Hmmm. If I owned a drugstore chain, I’d try opening a store next to an ER in a well-heeled zip code to see if it out-performed one with a clinic in it…

What if Wal-Mart Ran Your Hospital?

Monday, June 9th, 2008

Today, I attended a talk by Alicia Ledlie, Senior Director, Health Business Development of Wal-Mart Stores, about the future of retail clinic care within the largest retailer on the planet.

Wal-Mart has already changed healthcare for low-income, underinsured Americans by lowering the cost of generic prescriptions to $4 — and, by extension, a larger population than their customer base thanks to Target and competitors joining in. The low-cost, “pass the savings on” mentality extends to their philosophy of clinic care — walk-in costs are $40-60 a pop, and include some basic testing services.

Here’s what Wal-Mart is doing right with healthcare:

1. Extended hours: they are open 8am to 8pm M-F and also on weekends from 9 to 5. That’s about twice the hours of an average doctor’s office.

2. Access to care: 55% of their population served by these clinics have no insurance. (Compared to about 40% for the average walk-in clinic.) This should be a measurable community benefit as it removes a strain on the ER, where visits run $1,000 or more and are often written off by hospitals anyway.

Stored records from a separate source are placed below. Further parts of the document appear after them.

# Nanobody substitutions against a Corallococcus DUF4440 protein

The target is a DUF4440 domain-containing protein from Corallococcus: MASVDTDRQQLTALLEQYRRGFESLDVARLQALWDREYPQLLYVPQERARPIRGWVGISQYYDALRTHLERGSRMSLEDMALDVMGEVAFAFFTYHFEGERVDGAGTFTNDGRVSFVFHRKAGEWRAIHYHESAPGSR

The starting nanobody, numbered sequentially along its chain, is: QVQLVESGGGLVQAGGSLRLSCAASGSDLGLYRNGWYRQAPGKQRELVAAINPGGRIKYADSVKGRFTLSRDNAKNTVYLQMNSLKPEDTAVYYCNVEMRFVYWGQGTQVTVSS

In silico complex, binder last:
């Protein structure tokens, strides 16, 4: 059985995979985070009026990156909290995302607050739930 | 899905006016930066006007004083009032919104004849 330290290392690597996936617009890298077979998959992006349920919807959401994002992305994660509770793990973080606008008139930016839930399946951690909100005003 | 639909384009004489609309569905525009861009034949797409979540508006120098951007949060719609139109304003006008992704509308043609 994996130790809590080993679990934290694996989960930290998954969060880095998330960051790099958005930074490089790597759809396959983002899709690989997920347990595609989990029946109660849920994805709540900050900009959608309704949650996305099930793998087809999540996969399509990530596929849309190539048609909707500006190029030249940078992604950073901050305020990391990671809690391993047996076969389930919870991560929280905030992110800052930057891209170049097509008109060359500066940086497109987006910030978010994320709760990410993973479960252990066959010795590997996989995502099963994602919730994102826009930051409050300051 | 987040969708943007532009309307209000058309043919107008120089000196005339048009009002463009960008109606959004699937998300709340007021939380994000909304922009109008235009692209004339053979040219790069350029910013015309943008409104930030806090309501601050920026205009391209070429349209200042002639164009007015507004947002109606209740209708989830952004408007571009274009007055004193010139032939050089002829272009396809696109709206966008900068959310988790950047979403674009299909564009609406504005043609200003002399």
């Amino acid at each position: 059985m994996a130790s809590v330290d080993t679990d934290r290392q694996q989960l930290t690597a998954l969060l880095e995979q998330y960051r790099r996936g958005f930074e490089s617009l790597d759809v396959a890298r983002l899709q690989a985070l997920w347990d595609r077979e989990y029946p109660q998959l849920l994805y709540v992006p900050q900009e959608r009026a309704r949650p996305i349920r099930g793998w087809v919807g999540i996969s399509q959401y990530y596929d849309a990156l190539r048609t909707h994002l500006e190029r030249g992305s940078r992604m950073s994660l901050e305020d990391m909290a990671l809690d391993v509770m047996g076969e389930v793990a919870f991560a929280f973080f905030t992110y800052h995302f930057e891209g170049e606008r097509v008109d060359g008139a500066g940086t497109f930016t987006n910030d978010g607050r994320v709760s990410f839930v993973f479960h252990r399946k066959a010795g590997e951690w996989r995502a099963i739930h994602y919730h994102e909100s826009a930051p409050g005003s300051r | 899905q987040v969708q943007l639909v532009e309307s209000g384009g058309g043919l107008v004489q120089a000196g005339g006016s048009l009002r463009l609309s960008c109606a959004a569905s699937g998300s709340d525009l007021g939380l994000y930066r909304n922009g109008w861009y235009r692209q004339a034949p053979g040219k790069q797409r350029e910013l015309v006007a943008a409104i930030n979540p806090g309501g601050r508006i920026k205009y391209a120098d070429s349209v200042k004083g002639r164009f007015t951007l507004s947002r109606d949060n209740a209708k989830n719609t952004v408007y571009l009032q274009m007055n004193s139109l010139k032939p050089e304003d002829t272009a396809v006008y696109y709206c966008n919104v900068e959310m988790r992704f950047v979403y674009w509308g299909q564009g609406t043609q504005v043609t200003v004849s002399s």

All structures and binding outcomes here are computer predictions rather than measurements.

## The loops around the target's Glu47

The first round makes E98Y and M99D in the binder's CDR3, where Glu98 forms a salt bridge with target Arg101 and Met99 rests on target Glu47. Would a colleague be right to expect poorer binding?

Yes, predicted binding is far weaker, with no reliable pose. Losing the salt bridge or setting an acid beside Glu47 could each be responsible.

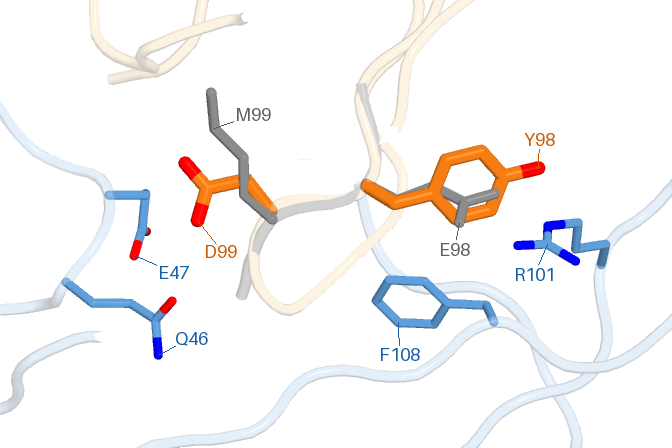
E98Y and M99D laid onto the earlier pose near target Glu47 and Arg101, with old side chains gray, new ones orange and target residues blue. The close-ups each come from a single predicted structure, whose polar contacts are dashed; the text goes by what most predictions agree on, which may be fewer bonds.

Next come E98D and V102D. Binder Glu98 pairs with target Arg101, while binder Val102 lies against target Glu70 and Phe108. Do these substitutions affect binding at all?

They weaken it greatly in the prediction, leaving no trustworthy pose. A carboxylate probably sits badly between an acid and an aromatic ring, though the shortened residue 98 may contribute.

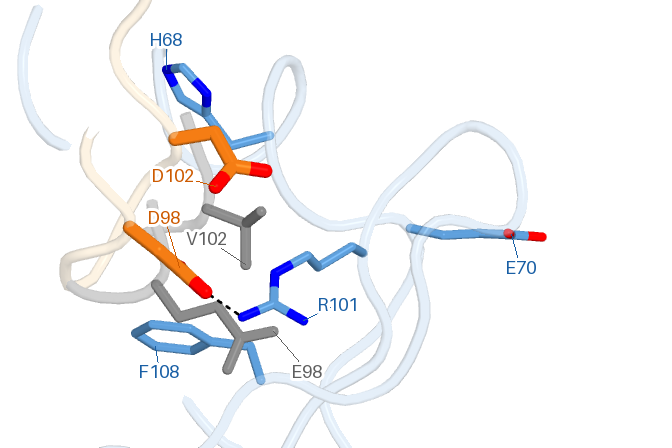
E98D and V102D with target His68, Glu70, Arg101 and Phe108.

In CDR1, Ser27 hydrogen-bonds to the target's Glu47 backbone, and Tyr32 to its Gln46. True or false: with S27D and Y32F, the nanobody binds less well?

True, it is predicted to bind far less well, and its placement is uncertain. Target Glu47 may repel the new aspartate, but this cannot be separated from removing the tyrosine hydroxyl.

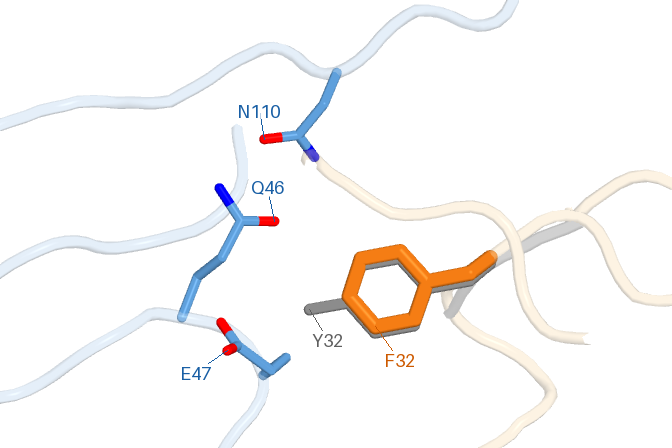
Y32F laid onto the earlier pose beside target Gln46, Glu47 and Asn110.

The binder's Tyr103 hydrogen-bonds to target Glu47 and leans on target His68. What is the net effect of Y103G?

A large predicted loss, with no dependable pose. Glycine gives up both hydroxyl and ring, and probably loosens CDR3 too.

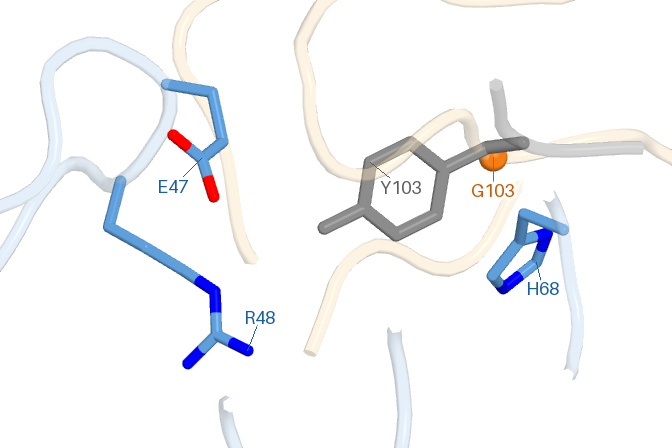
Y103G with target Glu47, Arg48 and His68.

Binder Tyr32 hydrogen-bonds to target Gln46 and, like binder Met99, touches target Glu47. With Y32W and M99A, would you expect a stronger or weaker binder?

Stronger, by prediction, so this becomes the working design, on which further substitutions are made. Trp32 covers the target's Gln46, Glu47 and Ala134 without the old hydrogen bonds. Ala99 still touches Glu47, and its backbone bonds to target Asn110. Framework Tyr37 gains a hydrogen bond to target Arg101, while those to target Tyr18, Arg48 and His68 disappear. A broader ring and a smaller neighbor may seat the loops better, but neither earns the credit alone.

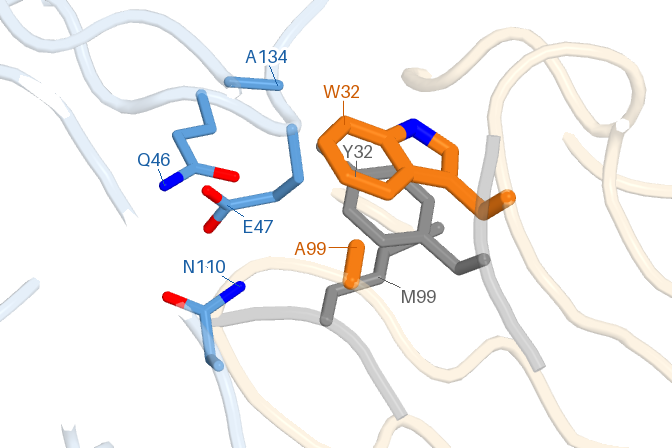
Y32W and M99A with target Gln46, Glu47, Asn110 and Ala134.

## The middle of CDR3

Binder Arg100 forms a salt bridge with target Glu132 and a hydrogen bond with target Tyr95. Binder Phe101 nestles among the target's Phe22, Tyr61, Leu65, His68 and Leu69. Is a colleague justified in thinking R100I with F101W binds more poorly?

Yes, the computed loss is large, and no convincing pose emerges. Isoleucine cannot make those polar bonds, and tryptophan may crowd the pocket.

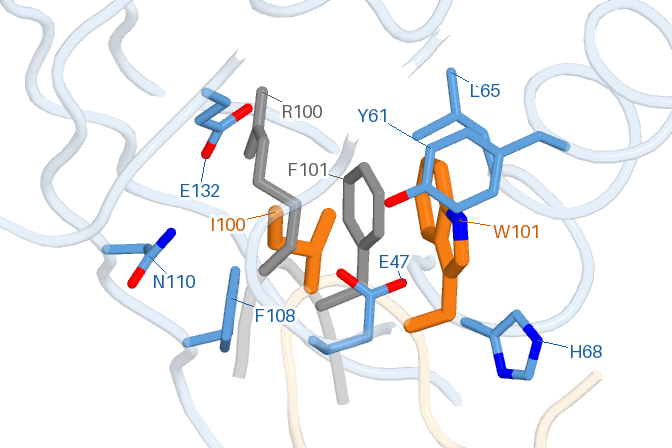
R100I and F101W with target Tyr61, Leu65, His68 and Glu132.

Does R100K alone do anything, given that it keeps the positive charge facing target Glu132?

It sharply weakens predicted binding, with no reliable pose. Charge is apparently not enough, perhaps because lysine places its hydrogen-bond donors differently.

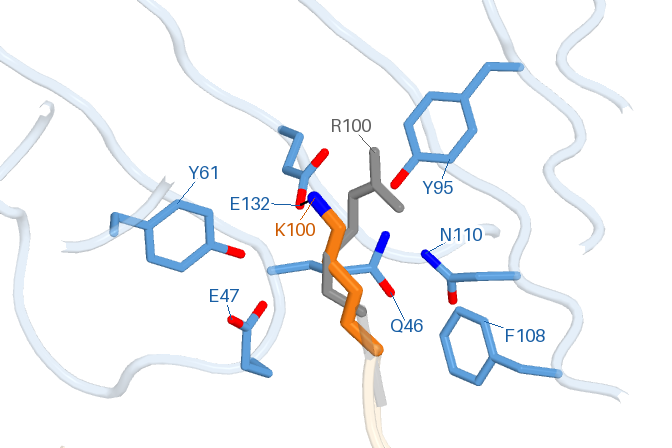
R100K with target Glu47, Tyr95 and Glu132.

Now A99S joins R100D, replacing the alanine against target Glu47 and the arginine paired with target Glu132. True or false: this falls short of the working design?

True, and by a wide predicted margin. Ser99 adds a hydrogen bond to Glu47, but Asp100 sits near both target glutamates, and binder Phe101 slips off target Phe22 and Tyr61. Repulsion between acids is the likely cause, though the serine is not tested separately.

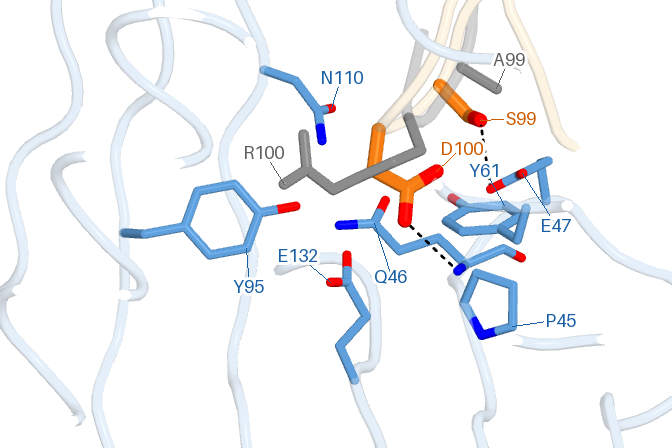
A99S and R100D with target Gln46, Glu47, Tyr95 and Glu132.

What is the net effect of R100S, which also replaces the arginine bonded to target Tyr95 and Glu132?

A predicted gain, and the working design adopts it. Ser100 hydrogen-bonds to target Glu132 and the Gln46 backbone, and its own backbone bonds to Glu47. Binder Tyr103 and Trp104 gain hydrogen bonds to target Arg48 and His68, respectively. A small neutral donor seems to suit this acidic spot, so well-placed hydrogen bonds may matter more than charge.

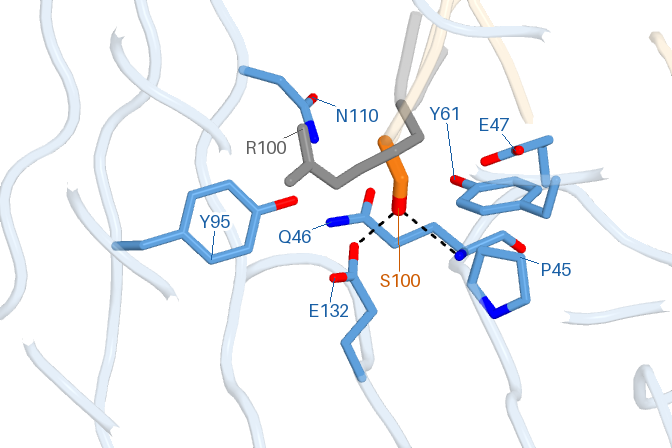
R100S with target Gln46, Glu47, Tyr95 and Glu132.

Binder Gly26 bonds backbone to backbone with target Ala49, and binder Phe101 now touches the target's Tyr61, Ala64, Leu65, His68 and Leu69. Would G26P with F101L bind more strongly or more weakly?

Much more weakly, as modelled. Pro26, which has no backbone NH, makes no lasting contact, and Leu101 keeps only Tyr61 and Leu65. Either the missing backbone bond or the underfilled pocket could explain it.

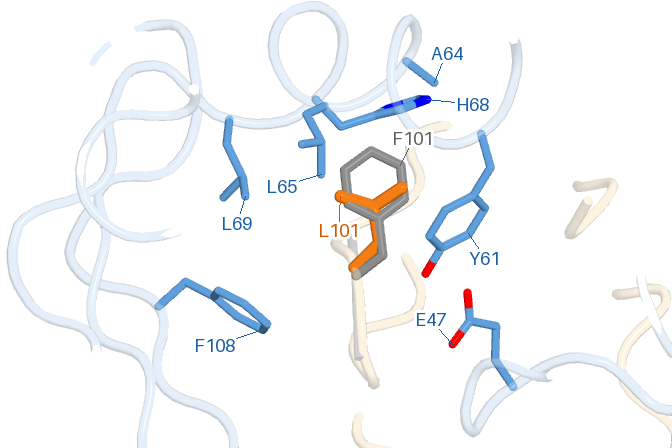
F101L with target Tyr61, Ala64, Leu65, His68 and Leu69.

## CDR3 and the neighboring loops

3. Fixed costs: by posting fees upfront, they reduce the likelihood that a potential patient won’t just walk away. As Ms. Ledlie says, “If you have $50 in your pocket and it costs $60, you won’t go.” A greater proportion of the community can afford to receive care and therefore elects for care.

Now none of these are unique to Wal-Mart, except for maybe the incredible access of retail space. But with their scale, Wal-Mart can offer a few more things. Through an innovative partnership model, Wal-Mart becomes a landlord to a hospital-sponsored tenant — either a direct offshoot of your hospital or a third-party relationship that refers into the hospital system.

Also, they’re proving eClinicalWorks as an EMR for the patients. (I guess that makes it a PHR, but go with me here.) Without the baggage of a system from the 70’s, they can roll-over a real, hard-ROI EMR platform… for those 130 million customers that pass through their doors.

What are you doing to make life easier for your patients that Wal-Mart can’t do better, cheaper, or faster nation-wide?